Consumer Privacy Challenged
The complexity of algorithm de-biasing is also found in preserving the privacy of consumers. “A simplistic view on consumer privacy does not work,” noted Ruslan Momot, HEC Paris Assistant Professor of Operations Management. Momot, speaking from a pre-dawn California, has been researching consumer privacy preservation in social networks, platforms and marketplaces for years. His work points to the fact that more and more policies, guided by companies ranging from the huge GAFA conglomerates to smaller luxury firms, are data-driven. Firms from all walks of life are collecting a massive amount of consumer data which, says Momot, may be leaked or misused. “What are the measures that both companies and regulators can undertake to preserve consumer privacy?” Abuses of confidence have become notorious: some have swayed elections (the Cambridge Analytica scandal), others have exposed consumers to fraud or identity theft (Equifax and Marriott Hotel). But there are solutions, pursued Momot: “Liability fines and data collection taxes”.
The final of the four speakers, Catuscia Palamidessi of Ecole Polytechnique/INRIA also warned of the risks of privacy violations and unfair decisions. She suggested a hybrid approach which could mitigate these threats, involving what she called the Local Privacy Mechanism, LDP. Palamidessi has been working on a hybrid model with companies seeking to provide the best trade-off between privacy and utility.

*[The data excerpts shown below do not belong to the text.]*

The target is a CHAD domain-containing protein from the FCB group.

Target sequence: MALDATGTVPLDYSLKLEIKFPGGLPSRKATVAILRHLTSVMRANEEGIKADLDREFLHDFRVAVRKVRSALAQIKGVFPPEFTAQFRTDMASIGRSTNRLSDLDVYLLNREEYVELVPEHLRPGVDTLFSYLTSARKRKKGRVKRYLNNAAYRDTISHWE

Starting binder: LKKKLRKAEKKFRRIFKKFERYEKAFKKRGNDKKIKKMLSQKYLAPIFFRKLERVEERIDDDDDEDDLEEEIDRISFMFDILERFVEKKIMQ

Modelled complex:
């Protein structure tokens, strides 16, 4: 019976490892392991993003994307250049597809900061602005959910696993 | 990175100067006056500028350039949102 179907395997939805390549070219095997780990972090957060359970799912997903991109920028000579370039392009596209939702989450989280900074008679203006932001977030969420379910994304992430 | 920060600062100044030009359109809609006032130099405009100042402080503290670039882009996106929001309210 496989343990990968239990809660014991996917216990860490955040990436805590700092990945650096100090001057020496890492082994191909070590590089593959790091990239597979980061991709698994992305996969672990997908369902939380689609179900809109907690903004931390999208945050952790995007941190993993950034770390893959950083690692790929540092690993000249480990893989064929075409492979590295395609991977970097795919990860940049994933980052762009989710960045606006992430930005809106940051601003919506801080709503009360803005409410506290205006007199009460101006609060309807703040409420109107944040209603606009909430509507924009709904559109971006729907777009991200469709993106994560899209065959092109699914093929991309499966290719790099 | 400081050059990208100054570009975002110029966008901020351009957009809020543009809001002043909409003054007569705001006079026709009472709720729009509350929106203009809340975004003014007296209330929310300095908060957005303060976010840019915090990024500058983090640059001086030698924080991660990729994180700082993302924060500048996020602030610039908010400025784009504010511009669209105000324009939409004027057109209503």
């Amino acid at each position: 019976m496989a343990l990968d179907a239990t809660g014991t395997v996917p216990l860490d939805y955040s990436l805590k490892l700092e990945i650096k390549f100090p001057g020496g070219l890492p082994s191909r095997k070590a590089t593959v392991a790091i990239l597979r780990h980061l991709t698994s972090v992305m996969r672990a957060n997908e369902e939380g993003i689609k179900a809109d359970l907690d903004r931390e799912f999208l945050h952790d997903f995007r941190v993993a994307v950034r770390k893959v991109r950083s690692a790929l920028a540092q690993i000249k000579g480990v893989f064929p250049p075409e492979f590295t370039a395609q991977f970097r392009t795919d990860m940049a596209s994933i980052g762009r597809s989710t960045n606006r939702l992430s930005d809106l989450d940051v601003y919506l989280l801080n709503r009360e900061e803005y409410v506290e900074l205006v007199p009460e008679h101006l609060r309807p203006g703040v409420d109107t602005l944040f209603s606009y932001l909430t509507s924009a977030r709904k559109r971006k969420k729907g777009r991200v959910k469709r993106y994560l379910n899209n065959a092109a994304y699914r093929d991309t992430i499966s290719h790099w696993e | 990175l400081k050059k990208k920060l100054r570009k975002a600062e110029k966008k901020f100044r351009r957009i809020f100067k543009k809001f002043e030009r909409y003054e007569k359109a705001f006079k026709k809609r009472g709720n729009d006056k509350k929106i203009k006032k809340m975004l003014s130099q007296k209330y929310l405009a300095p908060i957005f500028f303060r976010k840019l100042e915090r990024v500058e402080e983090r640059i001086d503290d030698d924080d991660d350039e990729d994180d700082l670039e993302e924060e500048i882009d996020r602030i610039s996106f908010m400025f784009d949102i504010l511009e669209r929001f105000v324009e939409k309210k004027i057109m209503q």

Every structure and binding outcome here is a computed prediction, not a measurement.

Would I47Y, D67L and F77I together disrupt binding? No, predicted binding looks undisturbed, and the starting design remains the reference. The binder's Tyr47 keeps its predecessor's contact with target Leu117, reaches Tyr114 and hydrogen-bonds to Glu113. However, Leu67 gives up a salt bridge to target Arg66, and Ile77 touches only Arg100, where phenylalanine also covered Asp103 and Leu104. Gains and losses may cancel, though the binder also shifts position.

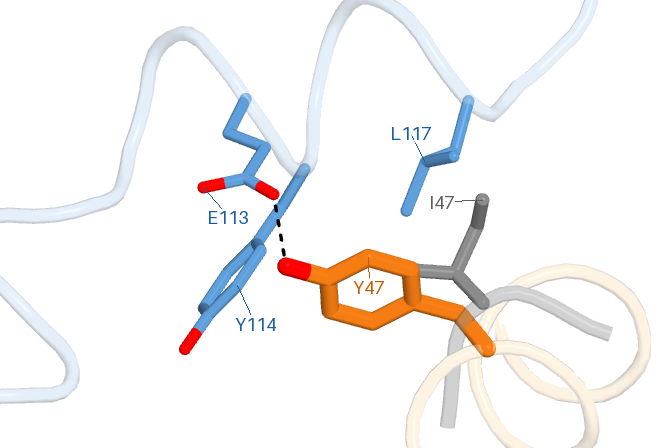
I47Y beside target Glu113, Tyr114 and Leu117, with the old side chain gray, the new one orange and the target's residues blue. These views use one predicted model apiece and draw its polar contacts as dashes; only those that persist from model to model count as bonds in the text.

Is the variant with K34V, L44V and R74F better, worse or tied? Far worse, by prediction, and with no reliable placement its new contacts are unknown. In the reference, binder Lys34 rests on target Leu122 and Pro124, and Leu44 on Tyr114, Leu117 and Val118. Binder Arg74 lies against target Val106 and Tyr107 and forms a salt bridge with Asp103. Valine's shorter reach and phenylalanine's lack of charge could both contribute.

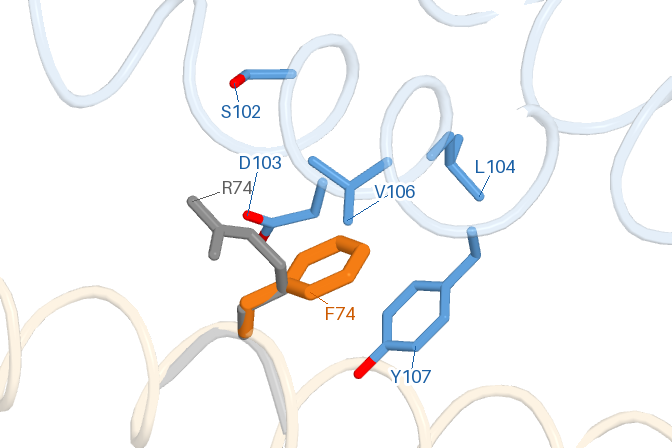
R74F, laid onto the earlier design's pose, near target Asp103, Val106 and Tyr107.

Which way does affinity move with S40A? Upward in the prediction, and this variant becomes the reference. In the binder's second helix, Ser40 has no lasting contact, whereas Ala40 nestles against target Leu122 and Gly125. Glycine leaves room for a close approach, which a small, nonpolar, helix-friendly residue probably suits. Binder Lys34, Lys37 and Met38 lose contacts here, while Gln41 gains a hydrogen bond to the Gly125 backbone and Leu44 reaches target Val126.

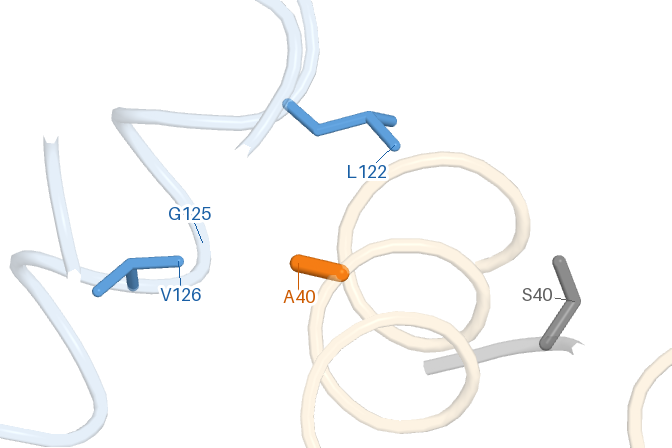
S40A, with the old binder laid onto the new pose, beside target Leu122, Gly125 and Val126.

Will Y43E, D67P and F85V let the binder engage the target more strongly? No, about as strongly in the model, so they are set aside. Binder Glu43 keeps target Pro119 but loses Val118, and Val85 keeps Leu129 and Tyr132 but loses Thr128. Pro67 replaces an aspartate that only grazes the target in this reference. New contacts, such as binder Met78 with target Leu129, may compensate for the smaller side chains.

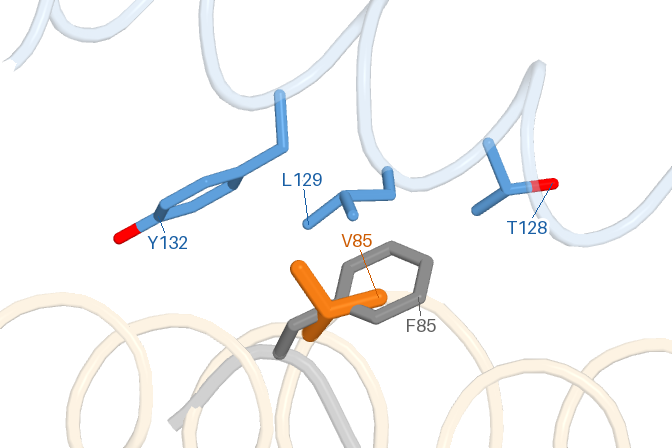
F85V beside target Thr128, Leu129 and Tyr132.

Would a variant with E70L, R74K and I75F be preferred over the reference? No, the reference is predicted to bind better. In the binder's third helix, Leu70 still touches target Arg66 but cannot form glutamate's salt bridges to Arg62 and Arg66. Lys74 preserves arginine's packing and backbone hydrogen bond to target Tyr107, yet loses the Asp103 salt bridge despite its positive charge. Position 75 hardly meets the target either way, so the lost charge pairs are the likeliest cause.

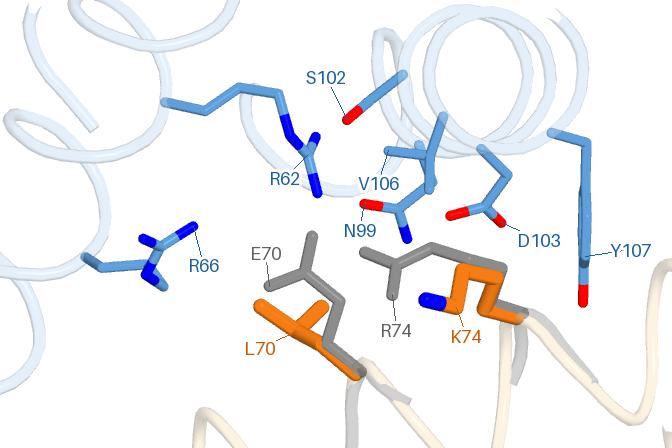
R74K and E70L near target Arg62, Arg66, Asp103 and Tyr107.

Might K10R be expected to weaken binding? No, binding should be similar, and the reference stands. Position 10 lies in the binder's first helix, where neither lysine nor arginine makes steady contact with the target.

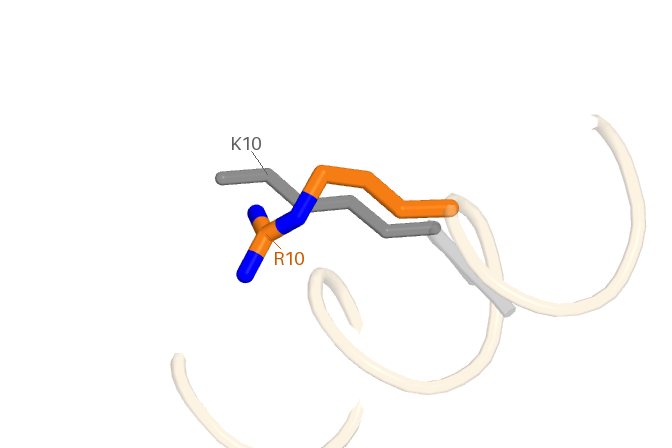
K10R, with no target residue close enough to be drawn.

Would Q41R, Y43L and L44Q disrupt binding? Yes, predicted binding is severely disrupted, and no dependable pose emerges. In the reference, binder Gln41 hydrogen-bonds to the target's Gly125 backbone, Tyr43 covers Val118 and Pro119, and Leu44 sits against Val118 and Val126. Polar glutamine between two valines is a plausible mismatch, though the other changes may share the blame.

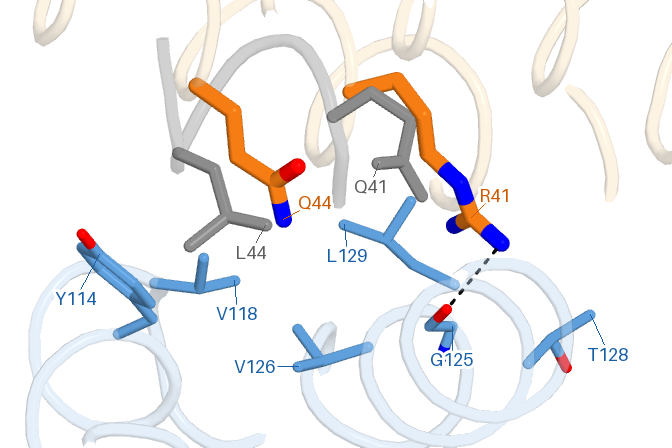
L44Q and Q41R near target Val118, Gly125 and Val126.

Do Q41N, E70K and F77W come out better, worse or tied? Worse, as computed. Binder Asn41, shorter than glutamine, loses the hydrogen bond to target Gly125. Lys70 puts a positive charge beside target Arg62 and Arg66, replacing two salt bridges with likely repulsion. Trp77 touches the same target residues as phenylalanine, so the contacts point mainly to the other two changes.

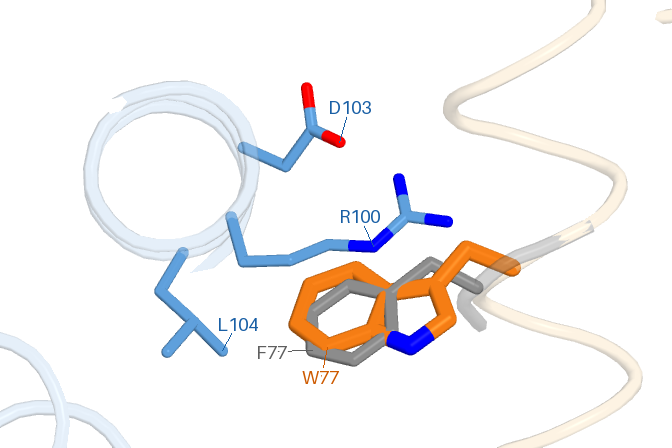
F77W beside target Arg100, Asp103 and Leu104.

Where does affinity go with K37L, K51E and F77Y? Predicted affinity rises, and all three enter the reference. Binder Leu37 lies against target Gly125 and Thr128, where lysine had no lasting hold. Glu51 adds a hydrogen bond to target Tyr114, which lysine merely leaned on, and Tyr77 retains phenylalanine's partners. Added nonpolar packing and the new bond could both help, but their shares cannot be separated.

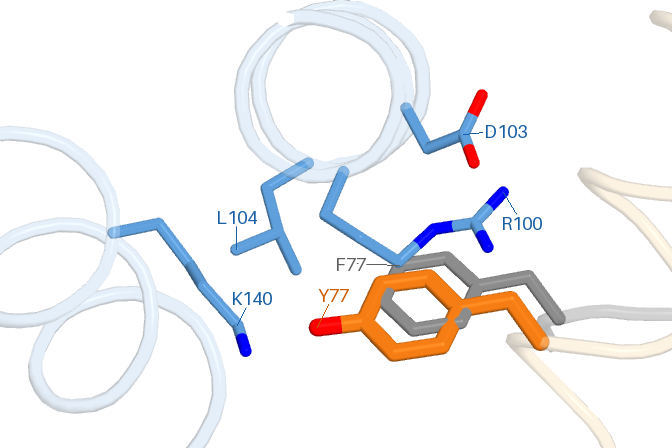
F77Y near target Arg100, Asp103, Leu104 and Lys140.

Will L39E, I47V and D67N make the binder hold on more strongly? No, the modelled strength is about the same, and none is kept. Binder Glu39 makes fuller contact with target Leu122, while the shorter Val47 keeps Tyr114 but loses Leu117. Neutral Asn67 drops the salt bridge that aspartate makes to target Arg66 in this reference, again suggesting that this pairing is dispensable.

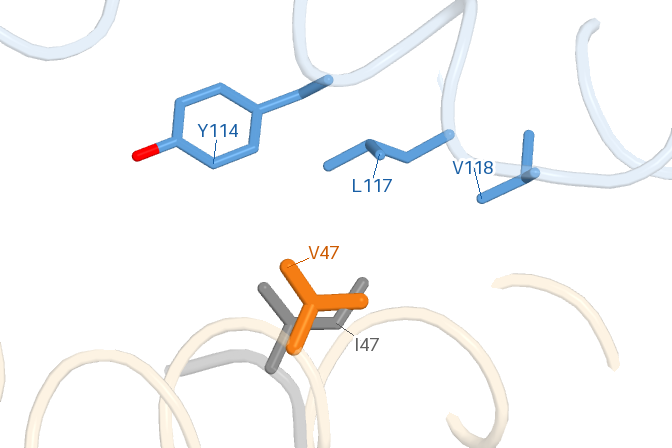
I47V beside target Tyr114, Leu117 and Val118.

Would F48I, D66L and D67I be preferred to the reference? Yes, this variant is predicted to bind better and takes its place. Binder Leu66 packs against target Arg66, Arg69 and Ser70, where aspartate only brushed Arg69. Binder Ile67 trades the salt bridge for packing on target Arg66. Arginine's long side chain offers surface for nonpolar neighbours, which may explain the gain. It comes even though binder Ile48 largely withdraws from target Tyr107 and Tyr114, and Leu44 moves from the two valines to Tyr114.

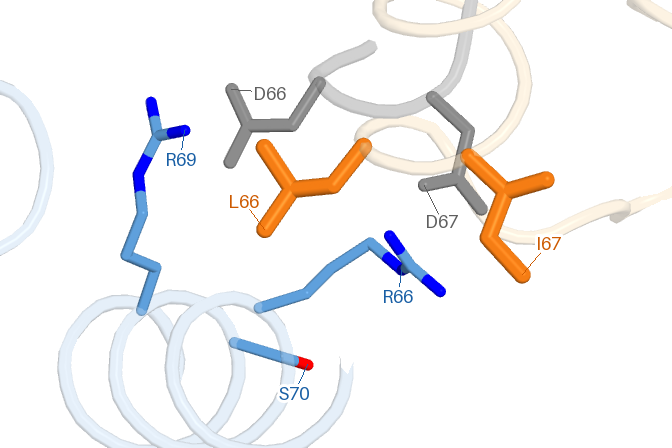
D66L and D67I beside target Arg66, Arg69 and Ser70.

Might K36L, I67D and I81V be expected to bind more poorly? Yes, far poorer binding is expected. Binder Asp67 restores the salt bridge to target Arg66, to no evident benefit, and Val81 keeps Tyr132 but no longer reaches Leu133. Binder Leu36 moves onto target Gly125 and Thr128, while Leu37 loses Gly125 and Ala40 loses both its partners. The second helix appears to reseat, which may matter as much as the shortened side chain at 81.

The hourlong series of exposés was followed by a talk from the former national coordinator for AI Bertrand Pailhès. There was then a lively panel discussion involving Isabelle Falque-Pierrotin, Télécom SudParis Assistant Professor Nesrine Kaanich and Capgemini VP of Data Science & Engineering, Moez Draief. The consensus between them was that there are converging interests which necessitate a diversity of professional profiles. “AI is not only the preserve of data scientists,” said Kaanich. “Companies are calling for graduates with transversal interests and specialties. They must pool their expertise.”
Putting Practice Before Theory
Meanwhile, Moez Draief (a former researcher now working for CapGemini, one of Hi!Paris corporate donors) urged students to learn by doing: “This is a priority in working in AI and Anglo-Saxon universities have understood this. In France, there is great attention applied to academic theory and a rigorous understanding of principles. Unfortunately, students here don’t see how applicable this theory is until they begin working. French universities are slowly evolving towards the practical applications of AI in which students learn about ethics, bias, etc. These factors are dominant as so much can go wrong, so it’s good to experiment when studying and not in a work situation – in the latter, the pressure to deliver becomes so great you make mistakes.”
Parallel to the webinars, Hi!Paris continues to actively recruit PhD students, to create fellowships, to drive collaborative projects on fundamental methods for AI and to organize events such as a hackathon scheduled to begin on March 12. The theme of the four-day event is AI for energy efficiency. And there will of course be other webinars. The next one will be held in April, on the topic of AI in healthcare. Stay tuned!
* Support for the program is provided by its founding corporate sponsors L’Oréal, Capgemini, Total, Kering and Rexel.